[Records drawn from a dataset]
↓↓↓

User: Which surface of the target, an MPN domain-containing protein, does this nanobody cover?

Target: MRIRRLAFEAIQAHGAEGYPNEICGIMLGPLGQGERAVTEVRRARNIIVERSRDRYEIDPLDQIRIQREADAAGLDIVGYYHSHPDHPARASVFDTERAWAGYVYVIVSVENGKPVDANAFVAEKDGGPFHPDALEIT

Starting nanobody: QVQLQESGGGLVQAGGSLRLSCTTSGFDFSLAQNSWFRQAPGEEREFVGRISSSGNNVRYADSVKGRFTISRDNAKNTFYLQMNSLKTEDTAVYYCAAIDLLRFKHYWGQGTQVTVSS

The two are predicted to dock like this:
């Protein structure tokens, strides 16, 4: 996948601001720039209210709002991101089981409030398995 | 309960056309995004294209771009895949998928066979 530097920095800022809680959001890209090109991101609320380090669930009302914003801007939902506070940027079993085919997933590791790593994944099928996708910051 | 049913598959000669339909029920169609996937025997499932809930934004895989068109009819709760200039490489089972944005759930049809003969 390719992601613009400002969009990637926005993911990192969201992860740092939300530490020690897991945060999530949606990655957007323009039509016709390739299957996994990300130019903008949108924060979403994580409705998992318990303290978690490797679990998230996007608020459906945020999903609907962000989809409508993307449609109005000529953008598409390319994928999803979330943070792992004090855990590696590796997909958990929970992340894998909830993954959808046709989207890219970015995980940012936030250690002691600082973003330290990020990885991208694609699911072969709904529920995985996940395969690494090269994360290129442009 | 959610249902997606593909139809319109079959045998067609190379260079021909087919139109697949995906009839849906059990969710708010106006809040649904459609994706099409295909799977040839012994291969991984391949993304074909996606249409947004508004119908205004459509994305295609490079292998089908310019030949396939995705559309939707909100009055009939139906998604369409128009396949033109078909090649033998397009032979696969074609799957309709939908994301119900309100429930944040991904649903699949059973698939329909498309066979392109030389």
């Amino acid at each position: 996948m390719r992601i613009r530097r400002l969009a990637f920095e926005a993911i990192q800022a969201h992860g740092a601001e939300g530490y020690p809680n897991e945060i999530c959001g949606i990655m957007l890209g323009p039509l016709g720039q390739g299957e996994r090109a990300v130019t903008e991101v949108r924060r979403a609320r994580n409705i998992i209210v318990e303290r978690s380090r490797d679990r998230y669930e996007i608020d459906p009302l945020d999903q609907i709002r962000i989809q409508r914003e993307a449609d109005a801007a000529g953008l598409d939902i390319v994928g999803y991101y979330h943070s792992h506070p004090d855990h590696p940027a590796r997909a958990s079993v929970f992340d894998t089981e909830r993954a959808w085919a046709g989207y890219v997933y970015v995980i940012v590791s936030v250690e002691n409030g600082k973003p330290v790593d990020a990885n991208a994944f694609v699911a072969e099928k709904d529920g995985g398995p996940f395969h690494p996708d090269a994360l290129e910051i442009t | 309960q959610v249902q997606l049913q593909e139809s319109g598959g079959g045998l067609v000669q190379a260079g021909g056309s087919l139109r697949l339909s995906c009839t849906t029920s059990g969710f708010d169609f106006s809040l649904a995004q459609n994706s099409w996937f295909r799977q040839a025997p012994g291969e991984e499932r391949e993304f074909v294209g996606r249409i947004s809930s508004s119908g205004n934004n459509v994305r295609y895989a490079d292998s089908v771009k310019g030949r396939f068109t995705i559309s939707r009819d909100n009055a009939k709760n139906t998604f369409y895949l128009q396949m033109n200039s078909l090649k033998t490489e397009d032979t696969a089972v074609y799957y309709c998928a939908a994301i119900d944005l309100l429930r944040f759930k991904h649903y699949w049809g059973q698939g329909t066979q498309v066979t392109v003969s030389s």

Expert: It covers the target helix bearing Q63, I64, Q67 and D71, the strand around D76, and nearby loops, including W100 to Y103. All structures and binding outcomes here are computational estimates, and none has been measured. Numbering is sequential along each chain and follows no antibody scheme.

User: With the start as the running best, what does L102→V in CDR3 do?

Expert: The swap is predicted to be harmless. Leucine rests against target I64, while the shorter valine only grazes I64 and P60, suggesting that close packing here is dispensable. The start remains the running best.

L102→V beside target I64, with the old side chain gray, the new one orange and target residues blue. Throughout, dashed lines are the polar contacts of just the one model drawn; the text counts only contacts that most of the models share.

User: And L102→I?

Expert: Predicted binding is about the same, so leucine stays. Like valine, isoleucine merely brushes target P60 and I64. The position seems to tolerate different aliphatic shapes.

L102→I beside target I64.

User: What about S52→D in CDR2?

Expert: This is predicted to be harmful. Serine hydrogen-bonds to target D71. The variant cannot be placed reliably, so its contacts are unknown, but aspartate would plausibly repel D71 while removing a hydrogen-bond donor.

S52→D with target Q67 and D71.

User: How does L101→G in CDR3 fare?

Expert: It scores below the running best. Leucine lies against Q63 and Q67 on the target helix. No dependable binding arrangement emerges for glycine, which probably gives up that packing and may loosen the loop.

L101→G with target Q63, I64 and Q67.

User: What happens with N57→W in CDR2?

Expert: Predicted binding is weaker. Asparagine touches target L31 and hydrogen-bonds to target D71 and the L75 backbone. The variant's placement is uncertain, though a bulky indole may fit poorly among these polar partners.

↑↑↑

Exercise requirements → Check each line of the entries for the string "about". Copy the lines that have it.

Response for this exercise →
Expert: Predicted binding is about the same, so leucine stays. Like valine, isoleucine merely brushes target P60 and I64. The position seems to tolerate different aliphatic shapes.
User: What about S52→D in CDR2?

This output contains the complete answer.